Dataset records:
────────────────

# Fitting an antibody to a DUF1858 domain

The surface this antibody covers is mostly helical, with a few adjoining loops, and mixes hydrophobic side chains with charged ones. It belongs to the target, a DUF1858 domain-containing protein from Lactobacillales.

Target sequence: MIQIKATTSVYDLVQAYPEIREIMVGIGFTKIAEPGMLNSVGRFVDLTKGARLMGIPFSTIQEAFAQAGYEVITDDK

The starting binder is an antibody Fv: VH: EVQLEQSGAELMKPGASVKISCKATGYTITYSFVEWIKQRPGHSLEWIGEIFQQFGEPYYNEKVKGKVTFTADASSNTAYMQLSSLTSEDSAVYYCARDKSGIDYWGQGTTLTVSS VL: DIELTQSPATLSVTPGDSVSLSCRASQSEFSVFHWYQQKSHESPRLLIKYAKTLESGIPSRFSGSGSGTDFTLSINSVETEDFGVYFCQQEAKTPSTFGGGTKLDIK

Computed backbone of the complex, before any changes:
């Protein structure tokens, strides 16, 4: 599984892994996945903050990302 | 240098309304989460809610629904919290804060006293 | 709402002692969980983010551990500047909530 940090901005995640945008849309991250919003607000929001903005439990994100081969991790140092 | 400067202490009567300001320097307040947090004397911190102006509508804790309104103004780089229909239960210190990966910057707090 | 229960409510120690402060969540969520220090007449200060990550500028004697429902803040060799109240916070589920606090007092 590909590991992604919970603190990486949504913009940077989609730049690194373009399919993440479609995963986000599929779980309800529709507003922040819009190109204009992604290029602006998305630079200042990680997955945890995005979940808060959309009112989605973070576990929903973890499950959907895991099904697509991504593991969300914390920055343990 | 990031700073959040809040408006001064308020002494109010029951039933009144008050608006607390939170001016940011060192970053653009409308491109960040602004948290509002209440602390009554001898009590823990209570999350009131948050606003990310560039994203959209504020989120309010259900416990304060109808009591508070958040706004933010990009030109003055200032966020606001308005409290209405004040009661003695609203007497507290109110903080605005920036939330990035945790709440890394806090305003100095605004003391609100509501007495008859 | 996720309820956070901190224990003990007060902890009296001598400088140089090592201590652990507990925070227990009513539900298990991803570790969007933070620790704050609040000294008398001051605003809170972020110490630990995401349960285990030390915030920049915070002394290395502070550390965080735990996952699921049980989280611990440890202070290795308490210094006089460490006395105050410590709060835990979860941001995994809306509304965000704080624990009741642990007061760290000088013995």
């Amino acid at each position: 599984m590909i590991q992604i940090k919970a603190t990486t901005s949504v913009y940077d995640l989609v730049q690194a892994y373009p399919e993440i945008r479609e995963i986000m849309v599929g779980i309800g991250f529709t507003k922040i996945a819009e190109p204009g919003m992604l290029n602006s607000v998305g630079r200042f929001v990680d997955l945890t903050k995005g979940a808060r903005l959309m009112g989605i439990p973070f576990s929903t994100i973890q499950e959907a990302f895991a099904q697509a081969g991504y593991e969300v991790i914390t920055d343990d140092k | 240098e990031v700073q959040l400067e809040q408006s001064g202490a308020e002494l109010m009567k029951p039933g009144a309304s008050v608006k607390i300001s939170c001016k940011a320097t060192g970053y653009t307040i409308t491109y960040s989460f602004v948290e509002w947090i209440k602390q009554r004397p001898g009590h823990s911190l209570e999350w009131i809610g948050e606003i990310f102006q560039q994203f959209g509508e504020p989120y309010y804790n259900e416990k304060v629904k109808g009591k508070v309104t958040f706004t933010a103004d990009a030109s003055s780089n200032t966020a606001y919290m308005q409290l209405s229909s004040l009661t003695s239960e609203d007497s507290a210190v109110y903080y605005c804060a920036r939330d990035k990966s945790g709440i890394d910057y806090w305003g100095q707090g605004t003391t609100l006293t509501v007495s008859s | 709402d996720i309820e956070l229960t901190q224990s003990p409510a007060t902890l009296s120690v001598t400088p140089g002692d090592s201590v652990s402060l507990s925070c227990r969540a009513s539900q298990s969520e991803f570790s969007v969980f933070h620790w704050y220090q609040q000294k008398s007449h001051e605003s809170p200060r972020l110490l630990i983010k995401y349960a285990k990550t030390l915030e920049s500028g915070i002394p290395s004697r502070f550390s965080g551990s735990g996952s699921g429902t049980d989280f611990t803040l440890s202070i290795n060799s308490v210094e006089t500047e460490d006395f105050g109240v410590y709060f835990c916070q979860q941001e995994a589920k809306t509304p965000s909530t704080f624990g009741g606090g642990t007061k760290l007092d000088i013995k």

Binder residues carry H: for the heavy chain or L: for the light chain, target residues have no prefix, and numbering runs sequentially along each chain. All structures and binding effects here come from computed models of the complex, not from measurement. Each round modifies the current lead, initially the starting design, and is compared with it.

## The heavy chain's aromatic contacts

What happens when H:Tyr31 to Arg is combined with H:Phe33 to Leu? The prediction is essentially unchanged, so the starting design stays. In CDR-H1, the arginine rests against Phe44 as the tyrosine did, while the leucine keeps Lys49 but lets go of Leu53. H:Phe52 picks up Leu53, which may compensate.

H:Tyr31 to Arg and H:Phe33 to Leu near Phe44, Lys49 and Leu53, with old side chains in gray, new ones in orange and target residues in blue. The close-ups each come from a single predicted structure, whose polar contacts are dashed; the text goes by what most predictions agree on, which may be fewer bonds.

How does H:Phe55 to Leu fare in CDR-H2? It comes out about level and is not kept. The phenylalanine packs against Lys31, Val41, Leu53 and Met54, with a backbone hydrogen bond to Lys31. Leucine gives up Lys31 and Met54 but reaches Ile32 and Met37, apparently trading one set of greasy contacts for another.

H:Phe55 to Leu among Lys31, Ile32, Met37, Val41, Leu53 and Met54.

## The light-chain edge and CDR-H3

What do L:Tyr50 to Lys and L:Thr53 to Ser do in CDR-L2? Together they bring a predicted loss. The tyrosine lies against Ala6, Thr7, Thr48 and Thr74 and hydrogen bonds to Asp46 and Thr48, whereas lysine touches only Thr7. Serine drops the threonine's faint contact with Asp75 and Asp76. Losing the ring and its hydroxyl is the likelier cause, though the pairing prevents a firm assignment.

────────────────

What you need to do
Give back all the records exactly as they stand.

Exercise result
# Fitting an antibody to a DUF1858 domain

The surface this antibody covers is mostly helical, with a few adjoining loops, and mixes hydrophobic side chains with charged ones. It belongs to the target, a DUF1858 domain-containing protein from Lactobacillales.

Target sequence: MIQIKATTSVYDLVQAYPEIREIMVGIGFTKIAEPGMLNSVGRFVDLTKGARLMGIPFSTIQEAFAQAGYEVITDDK

The starting binder is an antibody Fv: VH: EVQLEQSGAELMKPGASVKISCKATGYTITYSFVEWIKQRPGHSLEWIGEIFQQFGEPYYNEKVKGKVTFTADASSNTAYMQLSSLTSEDSAVYYCARDKSGIDYWGQGTTLTVSS VL: DIELTQSPATLSVTPGDSVSLSCRASQSEFSVFHWYQQKSHESPRLLIKYAKTLESGIPSRFSGSGSGTDFTLSINSVETEDFGVYFCQQEAKTPSTFGGGTKLDIK

Computed backbone of the complex, before any changes:
């Protein structure tokens, strides 16, 4: 599984892994996945903050990302 | 240098309304989460809610629904919290804060006293 | 709402002692969980983010551990500047909530 940090901005995640945008849309991250919003607000929001903005439990994100081969991790140092 | 400067202490009567300001320097307040947090004397911190102006509508804790309104103004780089229909239960210190990966910057707090 | 229960409510120690402060969540969520220090007449200060990550500028004697429902803040060799109240916070589920606090007092 590909590991992604919970603190990486949504913009940077989609730049690194373009399919993440479609995963986000599929779980309800529709507003922040819009190109204009992604290029602006998305630079200042990680997955945890995005979940808060959309009112989605973070576990929903973890499950959907895991099904697509991504593991969300914390920055343990 | 990031700073959040809040408006001064308020002494109010029951039933009144008050608006607390939170001016940011060192970053653009409308491109960040602004948290509002209440602390009554001898009590823990209570999350009131948050606003990310560039994203959209504020989120309010259900416990304060109808009591508070958040706004933010990009030109003055200032966020606001308005409290209405004040009661003695609203007497507290109110903080605005920036939330990035945790709440890394806090305003100095605004003391609100509501007495008859 | 996720309820956070901190224990003990007060902890009296001598400088140089090592201590652990507990925070227990009513539900298990991803570790969007933070620790704050609040000294008398001051605003809170972020110490630990995401349960285990030390915030920049915070002394290395502070550390965080735990996952699921049980989280611990440890202070290795308490210094006089460490006395105050410590709060835990979860941001995994809306509304965000704080624990009741642990007061760290000088013995």
């Amino acid at each position: 599984m590909i590991q992604i940090k919970a603190t990486t901005s949504v913009y940077d995640l989609v730049q690194a892994y373009p399919e993440i945008r479609e995963i986000m849309v599929g779980i309800g991250f529709t507003k922040i996945a819009e190109p204009g919003m992604l290029n602006s607000v998305g630079r200042f929001v990680d997955l945890t903050k995005g979940a808060r903005l959309m009112g989605i439990p973070f576990s929903t994100i973890q499950e959907a990302f895991a099904q697509a081969g991504y593991e969300v991790i914390t920055d343990d140092k | 240098e990031v700073q959040l400067e809040q408006s001064g202490a308020e002494l109010m009567k029951p039933g009144a309304s008050v608006k607390i300001s939170c001016k940011a320097t060192g970053y653009t307040i409308t491109y960040s989460f602004v948290e509002w947090i209440k602390q009554r004397p001898g009590h823990s911190l209570e999350w009131i809610g948050e606003i990310f102006q560039q994203f959209g509508e504020p989120y309010y804790n259900e416990k304060v629904k109808g009591k508070v309104t958040f706004t933010a103004d990009a030109s003055s780089n200032t966020a606001y919290m308005q409290l209405s229909s004040l009661t003695s239960e609203d007497s507290a210190v109110y903080y605005c804060a920036r939330d990035k990966s945790g709440i890394d910057y806090w305003g100095q707090g605004t003391t609100l006293t509501v007495s008859s | 709402d996720i309820e956070l229960t901190q224990s003990p409510a007060t902890l009296s120690v001598t400088p140089g002692d090592s201590v652990s402060l507990s925070c227990r969540a009513s539900q298990s969520e991803f570790s969007v969980f933070h620790w704050y220090q609040q000294k008398s007449h001051e605003s809170p200060r972020l110490l630990i983010k995401y349960a285990k990550t030390l915030e920049s500028g915070i002394p290395s004697r502070f550390s965080g551990s735990g996952s699921g429902t049980d989280f611990t803040l440890s202070i290795n060799s308490v210094e006089t500047e460490d006395f105050g109240v410590y709060f835990c916070q979860q941001e995994a589920k809306t509304p965000s909530t704080f624990g009741g606090g642990t007061k760290l007092d000088i013995k």

Binder residues carry H: for the heavy chain or L: for the light chain, target residues have no prefix, and numbering runs sequentially along each chain. All structures and binding effects here come from computed models of the complex, not from measurement. Each round modifies the current lead, initially the starting design, and is compared with it.

## The heavy chain's aromatic contacts

What happens when H:Tyr31 to Arg is combined with H:Phe33 to Leu? The prediction is essentially unchanged, so the starting design stays. In CDR-H1, the arginine rests against Phe44 as the tyrosine did, while the leucine keeps Lys49 but lets go of Leu53. H:Phe52 picks up Leu53, which may compensate.

H:Tyr31 to Arg and H:Phe33 to Leu near Phe44, Lys49 and Leu53, with old side chains in gray, new ones in orange and target residues in blue. The close-ups each come from a single predicted structure, whose polar contacts are dashed; the text goes by what most predictions agree on, which may be fewer bonds.

How does H:Phe55 to Leu fare in CDR-H2? It comes out about level and is not kept. The phenylalanine packs against Lys31, Val41, Leu53 and Met54, with a backbone hydrogen bond to Lys31. Leucine gives up Lys31 and Met54 but reaches Ile32 and Met37, apparently trading one set of greasy contacts for another.

H:Phe55 to Leu among Lys31, Ile32, Met37, Val41, Leu53 and Met54.

## The light-chain edge and CDR-H3

What do L:Tyr50 to Lys and L:Thr53 to Ser do in CDR-L2? Together they bring a predicted loss. The tyrosine lies against Ala6, Thr7, Thr48 and Thr74 and hydrogen bonds to Asp46 and Thr48, whereas lysine touches only Thr7. Serine drops the threonine's faint contact with Asp75 and Asp76. Losing the ring and its hydroxyl is the likelier cause, though the pairing prevents a firm assignment.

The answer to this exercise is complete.